EXERCISE BRIEF
Read each of the lines below and tally those with "possibly"; the tally is the whole answer.

PROVIDED RECORDS
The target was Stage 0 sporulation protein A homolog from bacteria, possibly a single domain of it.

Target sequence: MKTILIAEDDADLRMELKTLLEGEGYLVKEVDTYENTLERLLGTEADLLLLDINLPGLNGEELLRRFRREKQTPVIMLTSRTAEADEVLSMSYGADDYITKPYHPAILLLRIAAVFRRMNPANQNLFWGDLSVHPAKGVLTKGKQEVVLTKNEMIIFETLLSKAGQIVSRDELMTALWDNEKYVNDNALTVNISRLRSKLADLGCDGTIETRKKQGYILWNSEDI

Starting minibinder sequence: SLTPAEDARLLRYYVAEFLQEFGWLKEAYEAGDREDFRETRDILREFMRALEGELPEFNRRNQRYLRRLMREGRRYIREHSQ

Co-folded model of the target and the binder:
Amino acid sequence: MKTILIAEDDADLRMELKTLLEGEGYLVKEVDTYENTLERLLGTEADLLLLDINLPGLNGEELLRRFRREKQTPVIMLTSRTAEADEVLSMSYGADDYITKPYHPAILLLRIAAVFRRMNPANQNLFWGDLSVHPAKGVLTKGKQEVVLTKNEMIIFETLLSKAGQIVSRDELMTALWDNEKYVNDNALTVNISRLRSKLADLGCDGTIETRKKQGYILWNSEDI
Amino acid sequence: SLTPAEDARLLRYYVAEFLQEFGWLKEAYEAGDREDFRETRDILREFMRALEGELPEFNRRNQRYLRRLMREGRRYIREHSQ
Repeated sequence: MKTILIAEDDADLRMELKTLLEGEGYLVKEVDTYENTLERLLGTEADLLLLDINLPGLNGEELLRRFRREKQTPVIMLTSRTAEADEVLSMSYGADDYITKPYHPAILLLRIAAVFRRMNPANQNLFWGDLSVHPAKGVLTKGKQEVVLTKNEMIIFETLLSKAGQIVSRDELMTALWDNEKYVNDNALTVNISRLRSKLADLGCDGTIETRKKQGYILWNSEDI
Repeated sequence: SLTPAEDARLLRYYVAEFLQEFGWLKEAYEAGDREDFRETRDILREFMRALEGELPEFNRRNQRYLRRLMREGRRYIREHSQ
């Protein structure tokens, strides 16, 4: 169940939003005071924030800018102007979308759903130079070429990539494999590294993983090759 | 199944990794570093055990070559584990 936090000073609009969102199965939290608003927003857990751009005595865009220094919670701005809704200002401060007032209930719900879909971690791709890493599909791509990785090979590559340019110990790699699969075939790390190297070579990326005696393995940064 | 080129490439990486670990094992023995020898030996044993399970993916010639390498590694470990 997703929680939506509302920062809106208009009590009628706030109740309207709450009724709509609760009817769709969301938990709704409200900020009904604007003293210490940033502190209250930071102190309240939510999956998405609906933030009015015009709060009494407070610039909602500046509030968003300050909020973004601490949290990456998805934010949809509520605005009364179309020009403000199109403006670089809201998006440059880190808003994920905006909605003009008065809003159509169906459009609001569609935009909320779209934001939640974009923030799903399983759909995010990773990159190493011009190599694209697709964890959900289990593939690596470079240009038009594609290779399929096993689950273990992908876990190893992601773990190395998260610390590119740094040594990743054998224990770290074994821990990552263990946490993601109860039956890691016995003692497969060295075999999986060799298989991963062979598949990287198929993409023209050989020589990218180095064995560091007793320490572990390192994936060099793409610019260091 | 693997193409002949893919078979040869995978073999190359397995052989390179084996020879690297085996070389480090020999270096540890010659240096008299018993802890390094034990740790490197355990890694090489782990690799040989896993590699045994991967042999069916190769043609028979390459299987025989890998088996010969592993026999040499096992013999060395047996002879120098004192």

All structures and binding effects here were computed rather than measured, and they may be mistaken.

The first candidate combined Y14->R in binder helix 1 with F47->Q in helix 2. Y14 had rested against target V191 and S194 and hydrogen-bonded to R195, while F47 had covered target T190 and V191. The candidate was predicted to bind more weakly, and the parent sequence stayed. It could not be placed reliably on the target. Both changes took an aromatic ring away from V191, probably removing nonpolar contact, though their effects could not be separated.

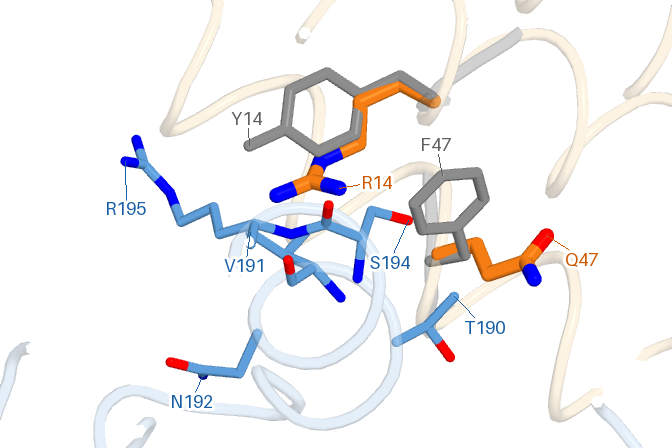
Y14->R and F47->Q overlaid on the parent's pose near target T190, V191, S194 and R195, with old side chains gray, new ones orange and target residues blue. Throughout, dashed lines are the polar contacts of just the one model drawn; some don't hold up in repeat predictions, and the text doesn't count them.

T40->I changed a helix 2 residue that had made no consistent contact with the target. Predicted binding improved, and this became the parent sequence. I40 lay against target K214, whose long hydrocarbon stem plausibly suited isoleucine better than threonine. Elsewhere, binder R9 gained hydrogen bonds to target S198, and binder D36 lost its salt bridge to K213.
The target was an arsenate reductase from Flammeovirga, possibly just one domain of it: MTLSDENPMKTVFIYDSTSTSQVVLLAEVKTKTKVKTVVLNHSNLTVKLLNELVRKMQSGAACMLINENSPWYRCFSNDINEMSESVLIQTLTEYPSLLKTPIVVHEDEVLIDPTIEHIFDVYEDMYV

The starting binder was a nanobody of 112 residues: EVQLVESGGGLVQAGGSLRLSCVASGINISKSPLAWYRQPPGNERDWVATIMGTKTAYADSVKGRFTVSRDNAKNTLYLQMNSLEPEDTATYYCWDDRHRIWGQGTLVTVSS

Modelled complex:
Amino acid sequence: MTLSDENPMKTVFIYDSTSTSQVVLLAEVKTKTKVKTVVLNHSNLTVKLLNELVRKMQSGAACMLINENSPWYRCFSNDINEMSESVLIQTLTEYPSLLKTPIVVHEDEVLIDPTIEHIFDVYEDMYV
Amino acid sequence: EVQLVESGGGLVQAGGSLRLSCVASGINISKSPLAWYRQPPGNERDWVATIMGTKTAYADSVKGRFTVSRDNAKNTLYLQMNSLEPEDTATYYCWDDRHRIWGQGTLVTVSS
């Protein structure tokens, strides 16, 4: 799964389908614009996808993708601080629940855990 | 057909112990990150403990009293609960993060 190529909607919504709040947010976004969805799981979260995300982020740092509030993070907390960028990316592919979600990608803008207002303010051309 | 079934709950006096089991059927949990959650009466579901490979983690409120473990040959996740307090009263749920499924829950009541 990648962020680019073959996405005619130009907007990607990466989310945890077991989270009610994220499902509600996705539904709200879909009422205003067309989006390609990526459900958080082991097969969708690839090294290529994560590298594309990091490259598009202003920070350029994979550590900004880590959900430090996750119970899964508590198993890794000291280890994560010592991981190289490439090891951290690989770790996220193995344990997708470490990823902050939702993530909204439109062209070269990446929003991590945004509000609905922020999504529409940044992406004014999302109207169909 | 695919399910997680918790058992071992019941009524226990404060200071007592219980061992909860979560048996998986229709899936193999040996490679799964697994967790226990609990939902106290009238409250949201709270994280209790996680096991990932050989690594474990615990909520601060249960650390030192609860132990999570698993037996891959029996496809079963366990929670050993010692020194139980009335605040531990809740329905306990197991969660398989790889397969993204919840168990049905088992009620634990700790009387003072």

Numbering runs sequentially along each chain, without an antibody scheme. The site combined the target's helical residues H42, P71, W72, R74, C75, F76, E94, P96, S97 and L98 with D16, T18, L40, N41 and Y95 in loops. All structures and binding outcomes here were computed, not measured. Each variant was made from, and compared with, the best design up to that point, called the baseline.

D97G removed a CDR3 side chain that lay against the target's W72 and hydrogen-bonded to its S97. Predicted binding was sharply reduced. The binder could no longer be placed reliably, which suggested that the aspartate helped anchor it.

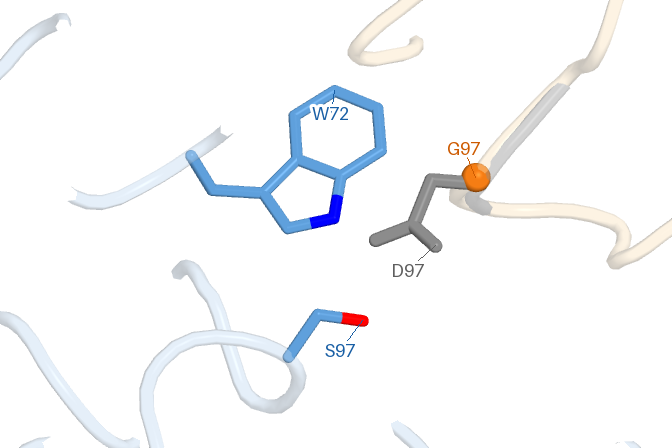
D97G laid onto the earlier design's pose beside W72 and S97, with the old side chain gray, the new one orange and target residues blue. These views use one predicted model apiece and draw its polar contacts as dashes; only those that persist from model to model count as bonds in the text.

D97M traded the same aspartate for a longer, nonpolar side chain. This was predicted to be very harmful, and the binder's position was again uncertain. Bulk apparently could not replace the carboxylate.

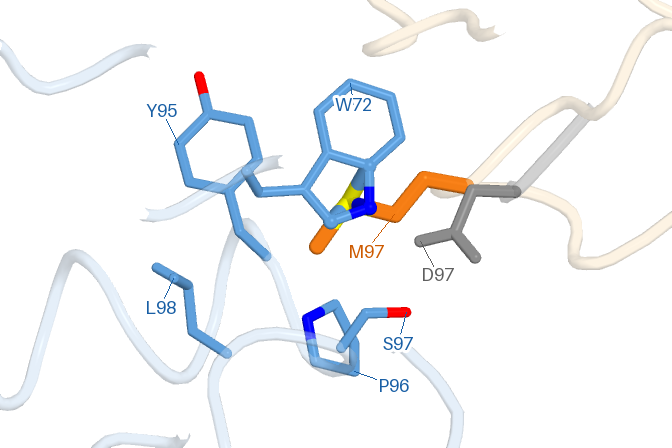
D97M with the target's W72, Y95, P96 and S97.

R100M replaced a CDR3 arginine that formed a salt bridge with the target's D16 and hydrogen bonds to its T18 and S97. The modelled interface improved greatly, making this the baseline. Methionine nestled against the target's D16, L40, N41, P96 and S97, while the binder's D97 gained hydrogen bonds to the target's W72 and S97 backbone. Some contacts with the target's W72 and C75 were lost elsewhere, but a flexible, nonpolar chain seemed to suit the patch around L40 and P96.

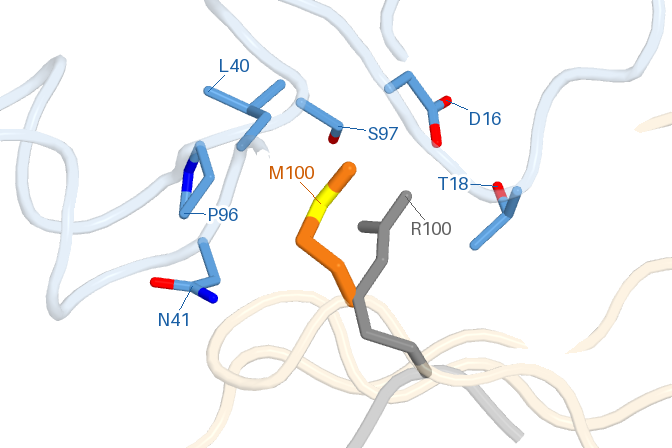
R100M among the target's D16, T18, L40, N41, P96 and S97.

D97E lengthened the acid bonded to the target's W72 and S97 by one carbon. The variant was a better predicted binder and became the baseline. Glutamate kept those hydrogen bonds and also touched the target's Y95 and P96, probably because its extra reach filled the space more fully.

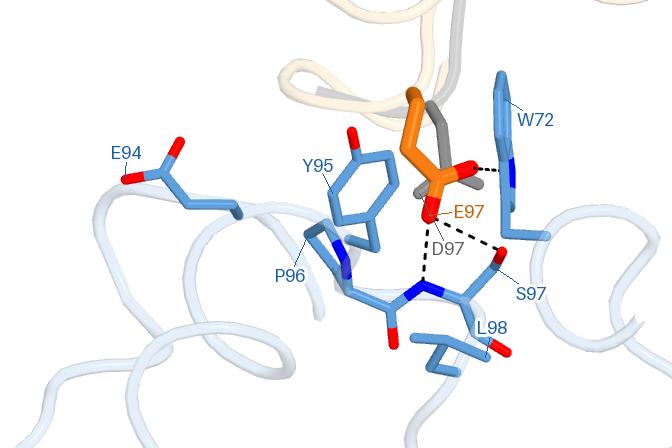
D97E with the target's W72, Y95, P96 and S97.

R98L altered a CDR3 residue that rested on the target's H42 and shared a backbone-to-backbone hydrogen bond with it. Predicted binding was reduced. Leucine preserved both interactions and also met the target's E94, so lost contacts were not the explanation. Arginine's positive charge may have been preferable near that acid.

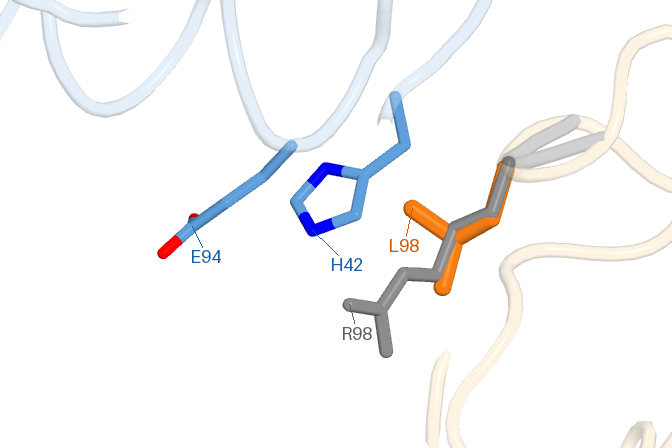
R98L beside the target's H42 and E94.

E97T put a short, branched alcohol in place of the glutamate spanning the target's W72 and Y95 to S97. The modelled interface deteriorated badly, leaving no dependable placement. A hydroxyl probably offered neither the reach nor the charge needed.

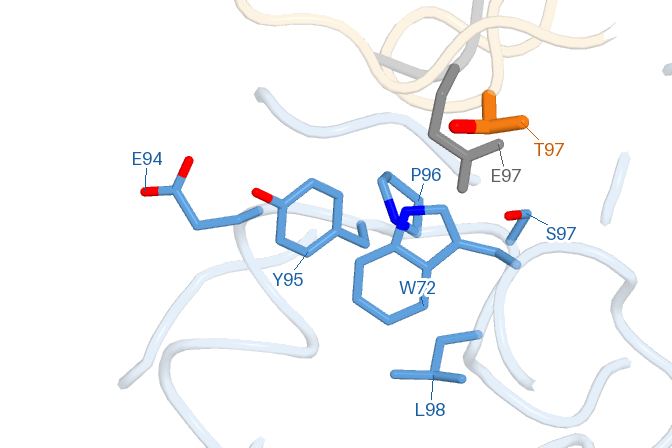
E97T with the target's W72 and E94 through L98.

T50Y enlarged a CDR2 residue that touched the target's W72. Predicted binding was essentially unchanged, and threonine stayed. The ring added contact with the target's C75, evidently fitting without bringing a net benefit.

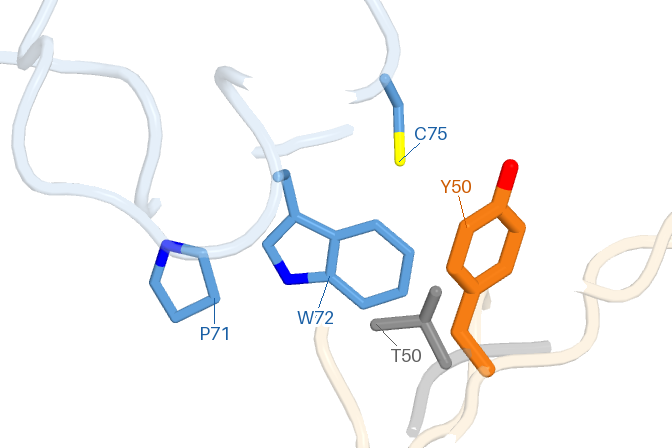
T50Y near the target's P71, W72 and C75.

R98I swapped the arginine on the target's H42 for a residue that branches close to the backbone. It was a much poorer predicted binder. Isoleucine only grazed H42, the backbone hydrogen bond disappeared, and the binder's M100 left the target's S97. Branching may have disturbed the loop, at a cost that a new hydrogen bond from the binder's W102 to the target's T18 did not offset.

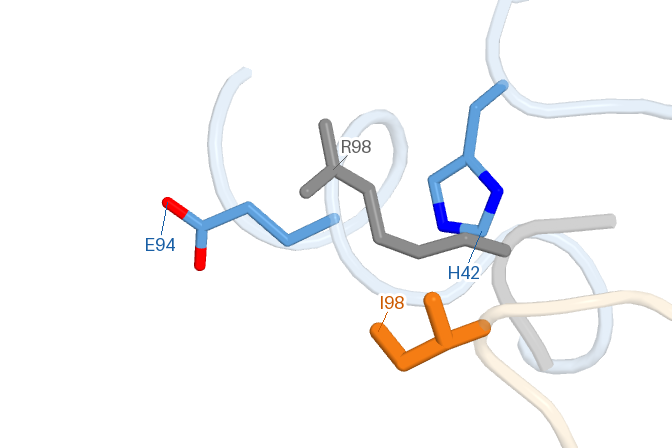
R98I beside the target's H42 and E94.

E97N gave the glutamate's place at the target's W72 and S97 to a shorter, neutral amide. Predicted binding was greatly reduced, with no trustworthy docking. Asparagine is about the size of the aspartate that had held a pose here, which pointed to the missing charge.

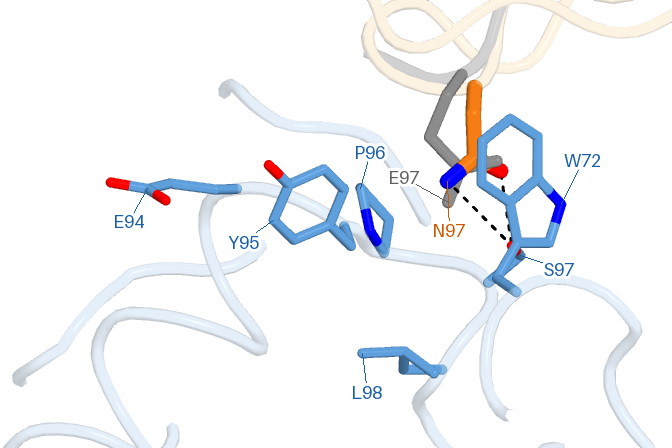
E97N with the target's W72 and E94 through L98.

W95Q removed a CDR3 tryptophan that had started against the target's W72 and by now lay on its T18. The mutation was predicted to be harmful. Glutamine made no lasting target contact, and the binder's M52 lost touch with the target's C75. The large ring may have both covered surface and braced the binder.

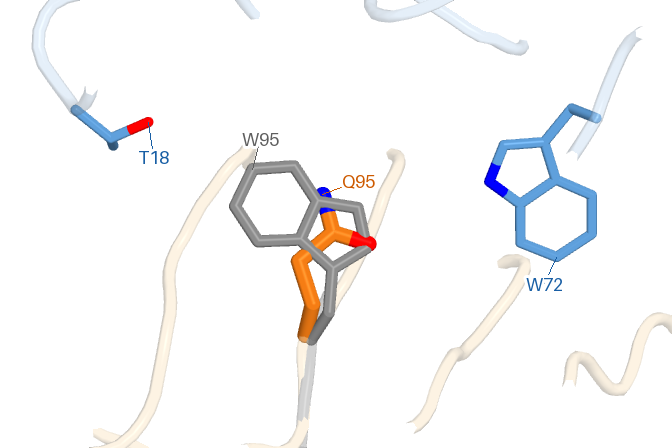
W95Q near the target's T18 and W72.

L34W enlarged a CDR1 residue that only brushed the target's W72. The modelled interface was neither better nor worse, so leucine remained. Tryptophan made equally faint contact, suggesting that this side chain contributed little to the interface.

OUTPUT BELOW
2